Curaleaf, a Massachusetts-based, multistate cannabis operator, is amending the terms of its pending acquisition of Cura Partners because of changing market conditions.
Curaleaf, which initially announced the proposed deal in May for an estimated price of almost $1 billion, will now issue 55 million of its shares instead of the original 95.6 million shares in the all-stock transaction.
That is a 42.5% drop in the number of shares definitively offered.
The balance of shares will be payable to Cura Partners if Curaleaf achieves a minimum of $130 million in Cura’s Select brand sales in 2020 and a maximum of $250 million.
In addition, equity holders in Oregon-based Cura Partners will also be eligible to receive an earnout of up to $200 million from the issuance of additional Curaleaf shares if the newly merged company exceeds $300 million in Select sales next year.
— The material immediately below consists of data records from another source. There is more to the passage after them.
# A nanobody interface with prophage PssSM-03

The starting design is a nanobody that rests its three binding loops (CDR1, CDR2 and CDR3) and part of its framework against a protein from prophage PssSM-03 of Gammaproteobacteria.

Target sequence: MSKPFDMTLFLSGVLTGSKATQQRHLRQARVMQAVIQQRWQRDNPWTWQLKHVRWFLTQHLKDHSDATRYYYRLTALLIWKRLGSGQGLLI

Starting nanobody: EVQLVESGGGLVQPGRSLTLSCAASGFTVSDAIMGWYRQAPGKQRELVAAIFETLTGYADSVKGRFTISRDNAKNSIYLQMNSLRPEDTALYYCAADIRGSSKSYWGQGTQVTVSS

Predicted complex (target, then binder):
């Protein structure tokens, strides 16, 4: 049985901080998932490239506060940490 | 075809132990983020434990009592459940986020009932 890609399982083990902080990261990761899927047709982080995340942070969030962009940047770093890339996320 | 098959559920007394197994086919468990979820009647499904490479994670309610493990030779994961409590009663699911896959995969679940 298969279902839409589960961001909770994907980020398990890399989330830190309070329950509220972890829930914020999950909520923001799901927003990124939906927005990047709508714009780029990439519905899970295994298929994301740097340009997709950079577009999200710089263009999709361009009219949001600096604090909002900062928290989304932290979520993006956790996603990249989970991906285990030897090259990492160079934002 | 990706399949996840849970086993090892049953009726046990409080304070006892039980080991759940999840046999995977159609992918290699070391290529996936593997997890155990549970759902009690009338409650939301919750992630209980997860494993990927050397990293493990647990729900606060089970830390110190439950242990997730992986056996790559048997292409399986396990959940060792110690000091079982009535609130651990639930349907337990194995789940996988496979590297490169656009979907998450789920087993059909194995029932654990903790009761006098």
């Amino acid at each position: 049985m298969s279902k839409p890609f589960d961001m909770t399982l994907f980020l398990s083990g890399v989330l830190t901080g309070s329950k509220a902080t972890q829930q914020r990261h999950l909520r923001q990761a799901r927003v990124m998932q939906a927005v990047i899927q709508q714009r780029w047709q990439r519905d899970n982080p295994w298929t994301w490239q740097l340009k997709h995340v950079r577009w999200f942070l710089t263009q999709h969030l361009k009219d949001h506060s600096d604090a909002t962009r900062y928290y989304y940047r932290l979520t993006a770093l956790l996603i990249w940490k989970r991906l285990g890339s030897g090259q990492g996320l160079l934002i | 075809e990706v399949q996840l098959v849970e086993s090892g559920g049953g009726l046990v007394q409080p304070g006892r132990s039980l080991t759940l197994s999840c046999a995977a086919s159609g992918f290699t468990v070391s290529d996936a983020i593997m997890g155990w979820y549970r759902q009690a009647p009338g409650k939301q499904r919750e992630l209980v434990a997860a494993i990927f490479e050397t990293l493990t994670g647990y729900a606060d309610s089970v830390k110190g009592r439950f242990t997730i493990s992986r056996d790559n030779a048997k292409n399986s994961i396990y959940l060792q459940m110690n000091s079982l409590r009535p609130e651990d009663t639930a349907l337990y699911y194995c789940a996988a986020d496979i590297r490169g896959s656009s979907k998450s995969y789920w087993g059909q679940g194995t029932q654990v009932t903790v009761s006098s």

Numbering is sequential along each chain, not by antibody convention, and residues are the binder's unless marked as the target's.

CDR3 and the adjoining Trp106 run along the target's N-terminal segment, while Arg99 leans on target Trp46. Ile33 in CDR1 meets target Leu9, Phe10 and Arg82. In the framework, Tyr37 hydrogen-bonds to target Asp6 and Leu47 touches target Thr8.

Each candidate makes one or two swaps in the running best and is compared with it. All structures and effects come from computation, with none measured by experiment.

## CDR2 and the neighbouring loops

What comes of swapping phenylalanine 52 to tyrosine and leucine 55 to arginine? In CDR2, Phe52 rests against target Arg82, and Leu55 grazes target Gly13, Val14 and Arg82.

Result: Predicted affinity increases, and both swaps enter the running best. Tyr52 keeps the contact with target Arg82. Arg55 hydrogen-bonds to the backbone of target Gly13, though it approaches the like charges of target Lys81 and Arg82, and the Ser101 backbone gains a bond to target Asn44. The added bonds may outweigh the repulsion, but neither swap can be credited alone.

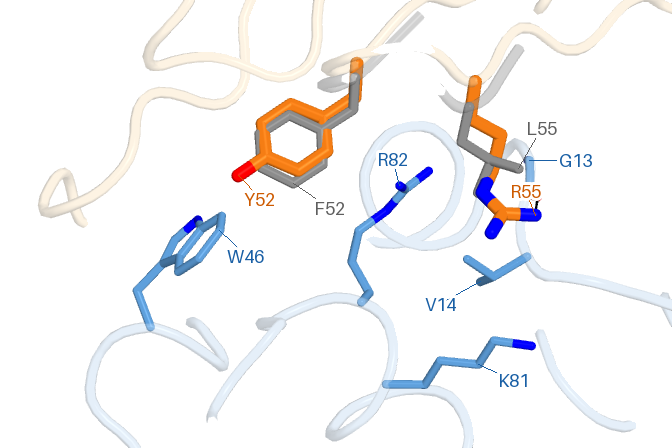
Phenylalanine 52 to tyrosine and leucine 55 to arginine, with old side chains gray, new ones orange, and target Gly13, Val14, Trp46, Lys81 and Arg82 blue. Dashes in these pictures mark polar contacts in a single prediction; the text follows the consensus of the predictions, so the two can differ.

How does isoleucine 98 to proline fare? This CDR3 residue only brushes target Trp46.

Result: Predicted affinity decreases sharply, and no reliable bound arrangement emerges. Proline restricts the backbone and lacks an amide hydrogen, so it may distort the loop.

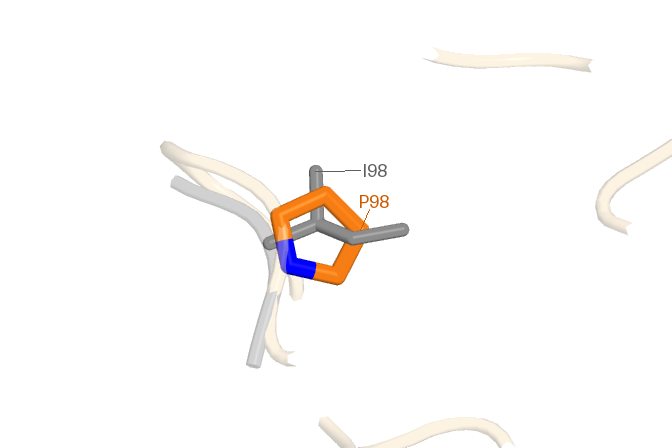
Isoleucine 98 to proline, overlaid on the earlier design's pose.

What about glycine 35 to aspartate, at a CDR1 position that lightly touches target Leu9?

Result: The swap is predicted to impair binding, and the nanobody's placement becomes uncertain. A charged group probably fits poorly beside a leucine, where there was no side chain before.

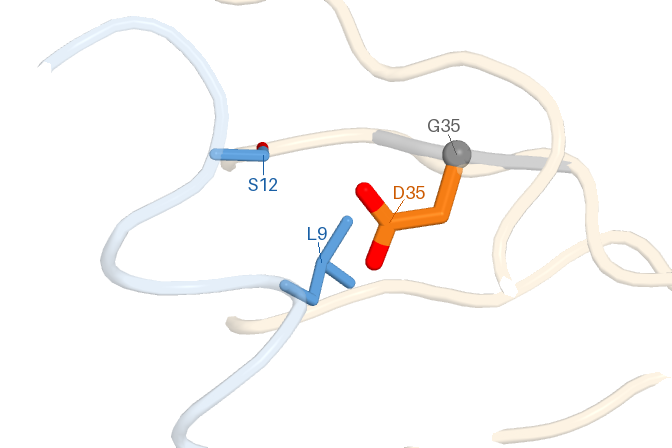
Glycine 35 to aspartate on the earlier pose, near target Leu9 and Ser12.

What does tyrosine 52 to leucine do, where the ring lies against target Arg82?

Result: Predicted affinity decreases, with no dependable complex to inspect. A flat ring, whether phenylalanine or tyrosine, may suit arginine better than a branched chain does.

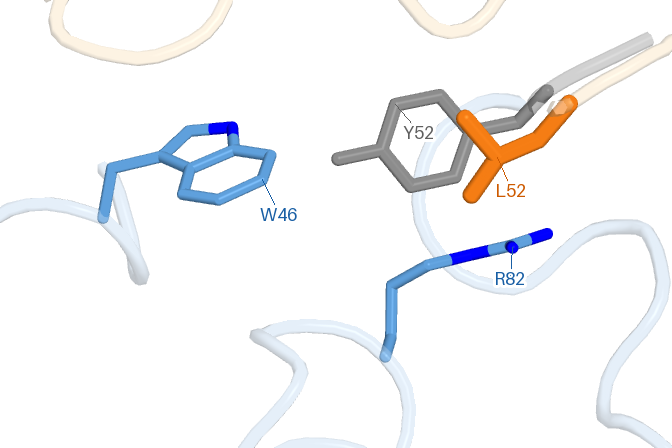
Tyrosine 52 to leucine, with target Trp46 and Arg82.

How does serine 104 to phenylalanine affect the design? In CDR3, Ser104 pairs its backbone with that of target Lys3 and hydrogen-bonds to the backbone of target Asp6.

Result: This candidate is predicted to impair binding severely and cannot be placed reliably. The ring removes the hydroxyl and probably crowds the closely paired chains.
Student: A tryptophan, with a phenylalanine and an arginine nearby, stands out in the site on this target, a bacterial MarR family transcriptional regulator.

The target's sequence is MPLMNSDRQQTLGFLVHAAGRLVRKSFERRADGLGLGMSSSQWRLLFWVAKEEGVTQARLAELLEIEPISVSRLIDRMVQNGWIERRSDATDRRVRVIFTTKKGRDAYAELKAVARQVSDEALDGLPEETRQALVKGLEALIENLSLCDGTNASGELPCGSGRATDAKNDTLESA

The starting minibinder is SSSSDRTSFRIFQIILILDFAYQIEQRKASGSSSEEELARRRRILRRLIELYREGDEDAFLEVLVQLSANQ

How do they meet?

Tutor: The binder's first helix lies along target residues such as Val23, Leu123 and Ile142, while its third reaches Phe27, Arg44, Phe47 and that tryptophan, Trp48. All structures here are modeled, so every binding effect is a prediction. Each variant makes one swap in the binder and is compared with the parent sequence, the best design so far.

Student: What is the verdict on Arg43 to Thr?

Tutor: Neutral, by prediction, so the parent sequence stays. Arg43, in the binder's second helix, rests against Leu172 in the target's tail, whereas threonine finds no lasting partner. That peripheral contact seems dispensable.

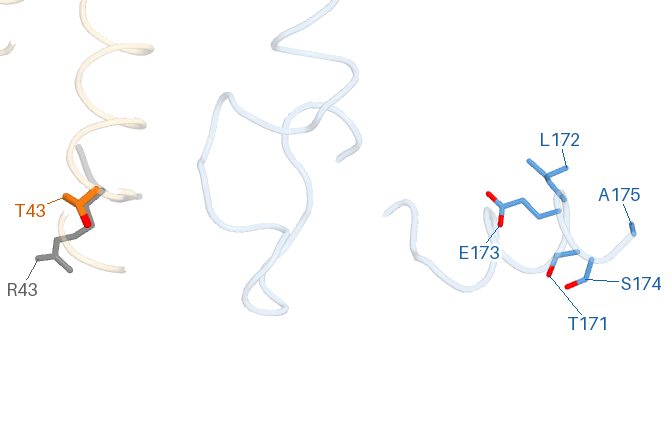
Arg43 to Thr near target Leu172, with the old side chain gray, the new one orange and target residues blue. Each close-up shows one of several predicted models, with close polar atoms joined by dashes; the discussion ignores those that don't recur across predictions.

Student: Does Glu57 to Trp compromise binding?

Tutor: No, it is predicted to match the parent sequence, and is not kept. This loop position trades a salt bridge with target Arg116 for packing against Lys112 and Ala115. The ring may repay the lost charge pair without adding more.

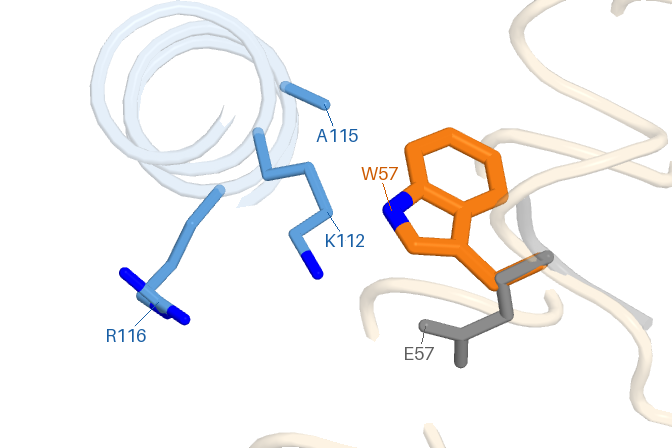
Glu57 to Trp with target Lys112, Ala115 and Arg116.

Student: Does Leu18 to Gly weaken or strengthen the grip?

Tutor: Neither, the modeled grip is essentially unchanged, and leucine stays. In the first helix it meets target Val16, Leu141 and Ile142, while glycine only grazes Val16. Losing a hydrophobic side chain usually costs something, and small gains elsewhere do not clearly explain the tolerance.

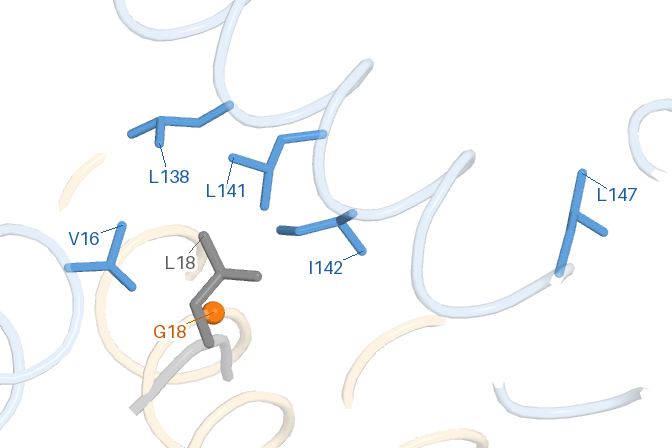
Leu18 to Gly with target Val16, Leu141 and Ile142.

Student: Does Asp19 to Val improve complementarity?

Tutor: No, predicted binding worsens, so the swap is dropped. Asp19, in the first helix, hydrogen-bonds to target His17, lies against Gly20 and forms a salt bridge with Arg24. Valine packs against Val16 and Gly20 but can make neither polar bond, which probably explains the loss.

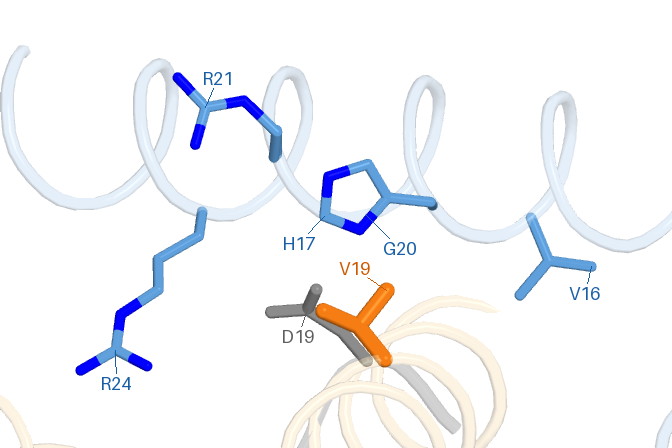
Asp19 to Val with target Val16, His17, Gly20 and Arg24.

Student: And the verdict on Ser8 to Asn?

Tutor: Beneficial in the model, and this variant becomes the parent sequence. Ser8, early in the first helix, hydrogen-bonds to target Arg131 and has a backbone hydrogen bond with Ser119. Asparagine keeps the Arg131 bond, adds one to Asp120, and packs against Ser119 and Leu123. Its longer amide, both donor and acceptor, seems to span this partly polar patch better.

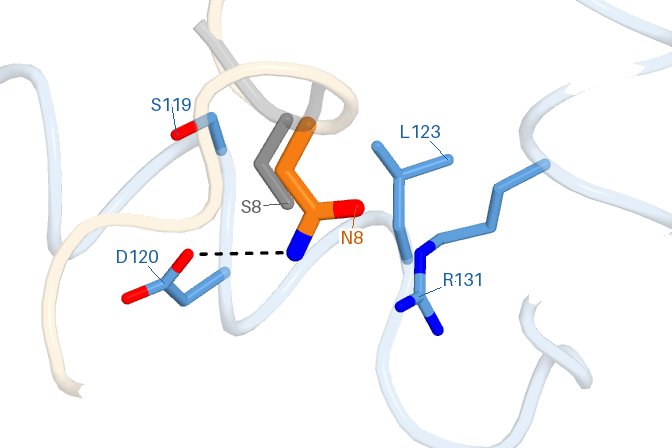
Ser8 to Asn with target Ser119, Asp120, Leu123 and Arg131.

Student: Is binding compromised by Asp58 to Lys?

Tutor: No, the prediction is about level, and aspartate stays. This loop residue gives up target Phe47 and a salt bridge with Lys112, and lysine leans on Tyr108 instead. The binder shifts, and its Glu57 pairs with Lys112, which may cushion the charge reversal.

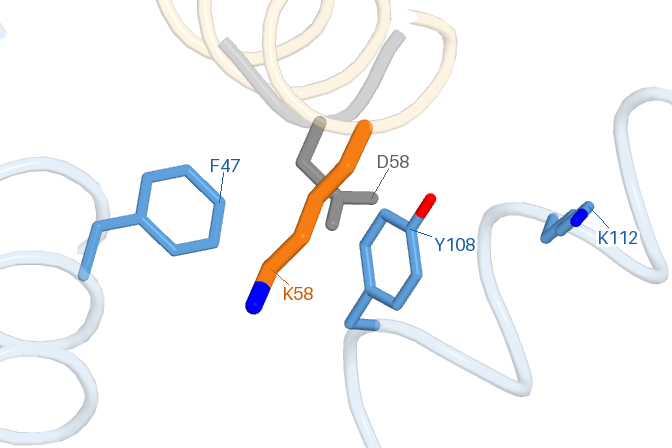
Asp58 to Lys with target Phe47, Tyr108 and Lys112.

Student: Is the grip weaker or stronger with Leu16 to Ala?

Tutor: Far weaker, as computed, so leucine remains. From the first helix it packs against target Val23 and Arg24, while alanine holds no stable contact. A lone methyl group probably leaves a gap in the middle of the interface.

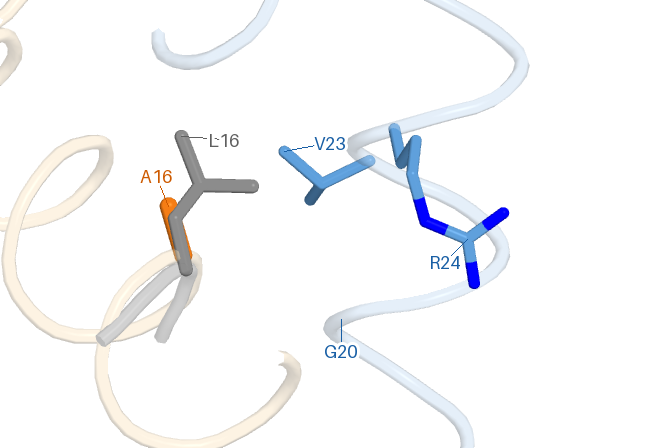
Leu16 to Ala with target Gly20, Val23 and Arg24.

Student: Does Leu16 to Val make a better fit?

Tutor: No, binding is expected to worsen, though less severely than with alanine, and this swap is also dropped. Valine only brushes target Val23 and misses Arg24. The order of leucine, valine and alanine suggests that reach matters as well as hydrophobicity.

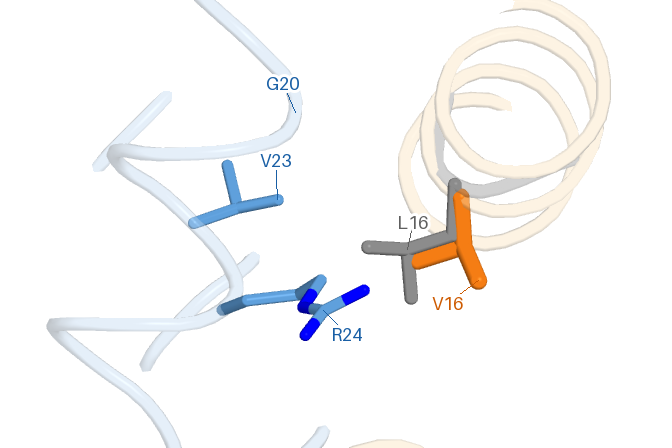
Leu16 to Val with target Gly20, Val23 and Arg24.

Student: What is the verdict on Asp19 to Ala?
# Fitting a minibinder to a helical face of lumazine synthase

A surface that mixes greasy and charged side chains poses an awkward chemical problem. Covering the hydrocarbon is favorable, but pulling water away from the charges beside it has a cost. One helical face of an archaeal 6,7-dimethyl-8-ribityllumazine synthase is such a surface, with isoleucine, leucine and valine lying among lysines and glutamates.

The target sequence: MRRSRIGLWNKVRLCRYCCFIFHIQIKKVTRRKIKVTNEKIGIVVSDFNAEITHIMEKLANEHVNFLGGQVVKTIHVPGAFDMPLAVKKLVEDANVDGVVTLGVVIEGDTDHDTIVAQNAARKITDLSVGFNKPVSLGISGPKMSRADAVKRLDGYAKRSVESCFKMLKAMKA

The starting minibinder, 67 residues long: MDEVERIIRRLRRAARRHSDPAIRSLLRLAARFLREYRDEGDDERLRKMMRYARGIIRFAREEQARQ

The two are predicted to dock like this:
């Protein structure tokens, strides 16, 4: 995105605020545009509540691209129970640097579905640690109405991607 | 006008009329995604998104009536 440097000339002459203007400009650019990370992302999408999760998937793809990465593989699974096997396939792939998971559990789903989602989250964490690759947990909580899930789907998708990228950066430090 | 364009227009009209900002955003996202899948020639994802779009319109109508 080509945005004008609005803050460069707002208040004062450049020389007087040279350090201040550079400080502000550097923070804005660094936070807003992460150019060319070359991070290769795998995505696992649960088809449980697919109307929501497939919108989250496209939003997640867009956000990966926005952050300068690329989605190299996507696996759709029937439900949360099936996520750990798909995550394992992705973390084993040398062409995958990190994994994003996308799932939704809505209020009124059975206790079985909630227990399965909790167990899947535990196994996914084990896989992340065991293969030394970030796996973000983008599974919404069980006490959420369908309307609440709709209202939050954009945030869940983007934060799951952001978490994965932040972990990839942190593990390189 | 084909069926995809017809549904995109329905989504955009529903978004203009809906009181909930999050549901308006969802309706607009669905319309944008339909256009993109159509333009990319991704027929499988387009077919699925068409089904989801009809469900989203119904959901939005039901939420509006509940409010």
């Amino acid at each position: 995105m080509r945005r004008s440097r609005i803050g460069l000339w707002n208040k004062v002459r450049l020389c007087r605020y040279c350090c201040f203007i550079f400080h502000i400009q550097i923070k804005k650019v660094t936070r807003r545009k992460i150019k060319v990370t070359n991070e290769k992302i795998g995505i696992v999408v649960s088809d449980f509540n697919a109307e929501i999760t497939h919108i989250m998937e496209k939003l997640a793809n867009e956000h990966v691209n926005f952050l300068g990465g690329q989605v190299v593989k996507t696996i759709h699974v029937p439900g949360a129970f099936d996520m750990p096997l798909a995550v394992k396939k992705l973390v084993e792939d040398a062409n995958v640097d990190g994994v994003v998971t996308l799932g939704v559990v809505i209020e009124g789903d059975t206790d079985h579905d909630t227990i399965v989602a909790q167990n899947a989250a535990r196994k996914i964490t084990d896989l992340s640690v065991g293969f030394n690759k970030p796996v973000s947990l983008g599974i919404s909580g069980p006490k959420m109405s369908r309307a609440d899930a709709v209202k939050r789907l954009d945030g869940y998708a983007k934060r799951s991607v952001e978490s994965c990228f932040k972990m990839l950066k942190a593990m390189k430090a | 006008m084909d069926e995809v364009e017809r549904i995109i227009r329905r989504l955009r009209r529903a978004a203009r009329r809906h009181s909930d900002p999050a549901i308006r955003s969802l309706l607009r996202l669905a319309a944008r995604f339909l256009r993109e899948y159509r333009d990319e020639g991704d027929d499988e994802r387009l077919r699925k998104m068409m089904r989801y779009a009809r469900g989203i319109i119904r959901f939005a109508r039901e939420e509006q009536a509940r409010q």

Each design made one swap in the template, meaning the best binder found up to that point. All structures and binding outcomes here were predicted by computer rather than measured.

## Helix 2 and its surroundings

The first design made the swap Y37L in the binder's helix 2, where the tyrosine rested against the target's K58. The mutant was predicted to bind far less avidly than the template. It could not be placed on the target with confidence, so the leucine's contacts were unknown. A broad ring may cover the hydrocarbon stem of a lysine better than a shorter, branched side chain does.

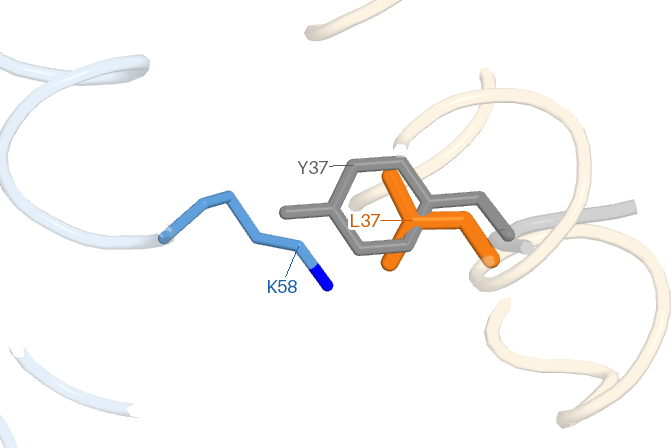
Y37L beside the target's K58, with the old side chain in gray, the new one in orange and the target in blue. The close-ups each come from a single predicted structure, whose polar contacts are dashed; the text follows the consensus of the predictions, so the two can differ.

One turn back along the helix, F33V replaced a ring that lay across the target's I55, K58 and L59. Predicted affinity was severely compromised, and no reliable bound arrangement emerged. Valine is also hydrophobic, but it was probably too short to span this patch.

The move comes as the industry faces a wave of either renegotiated or failed deals in light of a poor funding environment and lower profitability rates.
Earlier this month, California-based MedMen canceled its planned acquisition of Illinois-headquartered PharmaCann, and Cresco Labs of Illinois said soon will close its planned transaction with Canada’s Origin House on mutually agreeable terms.
The Curaleaf-Cura Partners transaction, which Curaleaf said has now cleared antitrust hurdles, is expected to close by Jan. 1.
Curaleaf trades on the Canadian Securities Exchange as CURA. Cura Partners is privately owned.